**Problem statement**
Could you show all lines in the entries below that contain the string "beside"?

**Data entries**
# # #

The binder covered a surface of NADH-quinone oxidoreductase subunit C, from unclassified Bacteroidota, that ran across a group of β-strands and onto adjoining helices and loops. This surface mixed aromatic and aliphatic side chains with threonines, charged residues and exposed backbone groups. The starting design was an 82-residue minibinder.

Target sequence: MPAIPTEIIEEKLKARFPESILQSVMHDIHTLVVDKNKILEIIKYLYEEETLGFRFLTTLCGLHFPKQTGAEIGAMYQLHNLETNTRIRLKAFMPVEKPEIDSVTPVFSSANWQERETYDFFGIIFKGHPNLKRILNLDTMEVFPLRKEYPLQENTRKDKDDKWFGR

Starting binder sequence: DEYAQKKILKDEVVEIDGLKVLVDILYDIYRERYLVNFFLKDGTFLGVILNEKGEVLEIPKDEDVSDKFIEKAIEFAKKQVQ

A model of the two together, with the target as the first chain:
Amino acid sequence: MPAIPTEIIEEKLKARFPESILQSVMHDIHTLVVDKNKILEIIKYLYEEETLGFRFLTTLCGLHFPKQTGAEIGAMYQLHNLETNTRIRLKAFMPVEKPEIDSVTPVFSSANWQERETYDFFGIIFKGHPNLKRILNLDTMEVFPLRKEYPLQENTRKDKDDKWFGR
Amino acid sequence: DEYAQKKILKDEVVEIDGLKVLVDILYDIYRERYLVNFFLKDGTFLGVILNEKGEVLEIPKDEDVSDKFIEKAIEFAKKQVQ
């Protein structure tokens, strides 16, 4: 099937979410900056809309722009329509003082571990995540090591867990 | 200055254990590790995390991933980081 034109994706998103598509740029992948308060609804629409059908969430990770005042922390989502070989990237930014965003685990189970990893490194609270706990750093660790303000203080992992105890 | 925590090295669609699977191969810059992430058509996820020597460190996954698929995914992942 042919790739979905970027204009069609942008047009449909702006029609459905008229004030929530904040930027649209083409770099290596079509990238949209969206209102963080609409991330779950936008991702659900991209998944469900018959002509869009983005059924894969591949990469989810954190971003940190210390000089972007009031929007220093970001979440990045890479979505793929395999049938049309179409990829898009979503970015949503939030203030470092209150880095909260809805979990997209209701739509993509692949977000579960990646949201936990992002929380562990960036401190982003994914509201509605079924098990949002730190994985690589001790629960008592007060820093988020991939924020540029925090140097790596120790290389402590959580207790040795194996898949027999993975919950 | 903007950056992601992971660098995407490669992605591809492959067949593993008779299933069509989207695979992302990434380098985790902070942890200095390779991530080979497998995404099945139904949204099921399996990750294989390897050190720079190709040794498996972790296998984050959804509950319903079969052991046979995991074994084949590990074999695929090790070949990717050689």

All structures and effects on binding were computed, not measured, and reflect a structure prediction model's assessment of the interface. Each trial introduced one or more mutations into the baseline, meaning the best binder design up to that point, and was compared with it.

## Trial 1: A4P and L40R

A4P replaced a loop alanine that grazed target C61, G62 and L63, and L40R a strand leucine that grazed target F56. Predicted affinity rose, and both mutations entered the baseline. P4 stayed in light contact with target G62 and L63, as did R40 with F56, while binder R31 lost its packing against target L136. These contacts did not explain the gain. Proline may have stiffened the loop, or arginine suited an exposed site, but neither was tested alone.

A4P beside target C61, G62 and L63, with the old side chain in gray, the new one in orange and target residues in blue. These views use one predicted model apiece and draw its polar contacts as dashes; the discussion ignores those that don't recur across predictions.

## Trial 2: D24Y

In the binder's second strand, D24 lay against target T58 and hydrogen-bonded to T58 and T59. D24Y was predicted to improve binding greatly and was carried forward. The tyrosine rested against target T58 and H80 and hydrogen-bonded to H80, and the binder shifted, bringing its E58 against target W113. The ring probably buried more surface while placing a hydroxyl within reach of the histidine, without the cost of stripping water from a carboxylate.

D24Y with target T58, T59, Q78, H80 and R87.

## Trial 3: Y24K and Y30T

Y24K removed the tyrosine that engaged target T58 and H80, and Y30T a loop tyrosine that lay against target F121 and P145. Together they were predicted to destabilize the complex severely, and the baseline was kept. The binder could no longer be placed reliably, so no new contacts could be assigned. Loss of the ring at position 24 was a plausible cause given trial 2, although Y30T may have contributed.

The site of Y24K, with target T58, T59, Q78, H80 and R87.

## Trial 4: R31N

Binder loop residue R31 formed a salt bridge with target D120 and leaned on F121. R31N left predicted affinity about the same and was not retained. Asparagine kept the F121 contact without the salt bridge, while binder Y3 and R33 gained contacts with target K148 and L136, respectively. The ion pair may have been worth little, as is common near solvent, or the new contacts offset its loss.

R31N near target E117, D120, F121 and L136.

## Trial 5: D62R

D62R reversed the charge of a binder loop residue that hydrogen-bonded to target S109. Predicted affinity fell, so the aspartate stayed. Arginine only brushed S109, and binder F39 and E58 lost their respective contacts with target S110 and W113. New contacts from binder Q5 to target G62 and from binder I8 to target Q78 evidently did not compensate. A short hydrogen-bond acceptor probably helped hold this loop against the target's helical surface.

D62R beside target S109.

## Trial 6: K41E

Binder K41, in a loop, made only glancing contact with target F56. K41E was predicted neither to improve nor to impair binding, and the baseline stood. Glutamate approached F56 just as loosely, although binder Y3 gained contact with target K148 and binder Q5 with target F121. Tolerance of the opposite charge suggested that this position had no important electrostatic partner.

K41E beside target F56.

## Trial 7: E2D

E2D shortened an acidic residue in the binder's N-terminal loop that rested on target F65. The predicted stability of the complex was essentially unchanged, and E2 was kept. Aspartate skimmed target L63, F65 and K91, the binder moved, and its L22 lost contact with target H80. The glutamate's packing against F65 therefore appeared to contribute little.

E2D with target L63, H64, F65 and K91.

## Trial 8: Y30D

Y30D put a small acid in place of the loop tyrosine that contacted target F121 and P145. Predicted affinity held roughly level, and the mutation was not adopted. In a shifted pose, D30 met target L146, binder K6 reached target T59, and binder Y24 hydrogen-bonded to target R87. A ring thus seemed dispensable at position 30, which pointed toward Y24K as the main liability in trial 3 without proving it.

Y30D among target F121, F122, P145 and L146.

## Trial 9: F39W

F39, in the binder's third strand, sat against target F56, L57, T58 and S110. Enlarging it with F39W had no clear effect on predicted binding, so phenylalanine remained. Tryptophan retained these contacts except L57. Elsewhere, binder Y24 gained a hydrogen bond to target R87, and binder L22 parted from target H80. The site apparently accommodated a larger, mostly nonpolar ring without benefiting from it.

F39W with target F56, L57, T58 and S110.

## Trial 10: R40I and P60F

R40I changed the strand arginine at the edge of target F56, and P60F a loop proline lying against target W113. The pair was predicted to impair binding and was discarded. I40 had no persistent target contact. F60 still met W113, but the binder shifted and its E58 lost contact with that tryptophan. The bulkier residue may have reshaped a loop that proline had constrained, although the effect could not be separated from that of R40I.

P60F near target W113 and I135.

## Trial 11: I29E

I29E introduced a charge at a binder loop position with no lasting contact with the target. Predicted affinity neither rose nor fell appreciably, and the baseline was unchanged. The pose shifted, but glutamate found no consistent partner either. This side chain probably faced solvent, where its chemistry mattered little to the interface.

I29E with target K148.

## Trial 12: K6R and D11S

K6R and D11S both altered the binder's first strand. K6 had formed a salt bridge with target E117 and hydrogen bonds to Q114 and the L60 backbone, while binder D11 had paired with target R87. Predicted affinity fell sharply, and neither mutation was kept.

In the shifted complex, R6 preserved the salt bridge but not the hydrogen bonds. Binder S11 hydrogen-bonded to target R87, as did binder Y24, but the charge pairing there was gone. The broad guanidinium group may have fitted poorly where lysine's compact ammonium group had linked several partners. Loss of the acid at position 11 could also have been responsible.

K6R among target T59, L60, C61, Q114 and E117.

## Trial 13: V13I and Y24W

# # #

**Output below**
A4P beside target C61, G62 and L63, with the old side chain in gray, the new one in orange and target residues in blue. These views use one predicted model apiece and draw its polar contacts as dashes; the discussion ignores those that don't recur across predictions.
D62R beside target S109.
K41E beside target F56.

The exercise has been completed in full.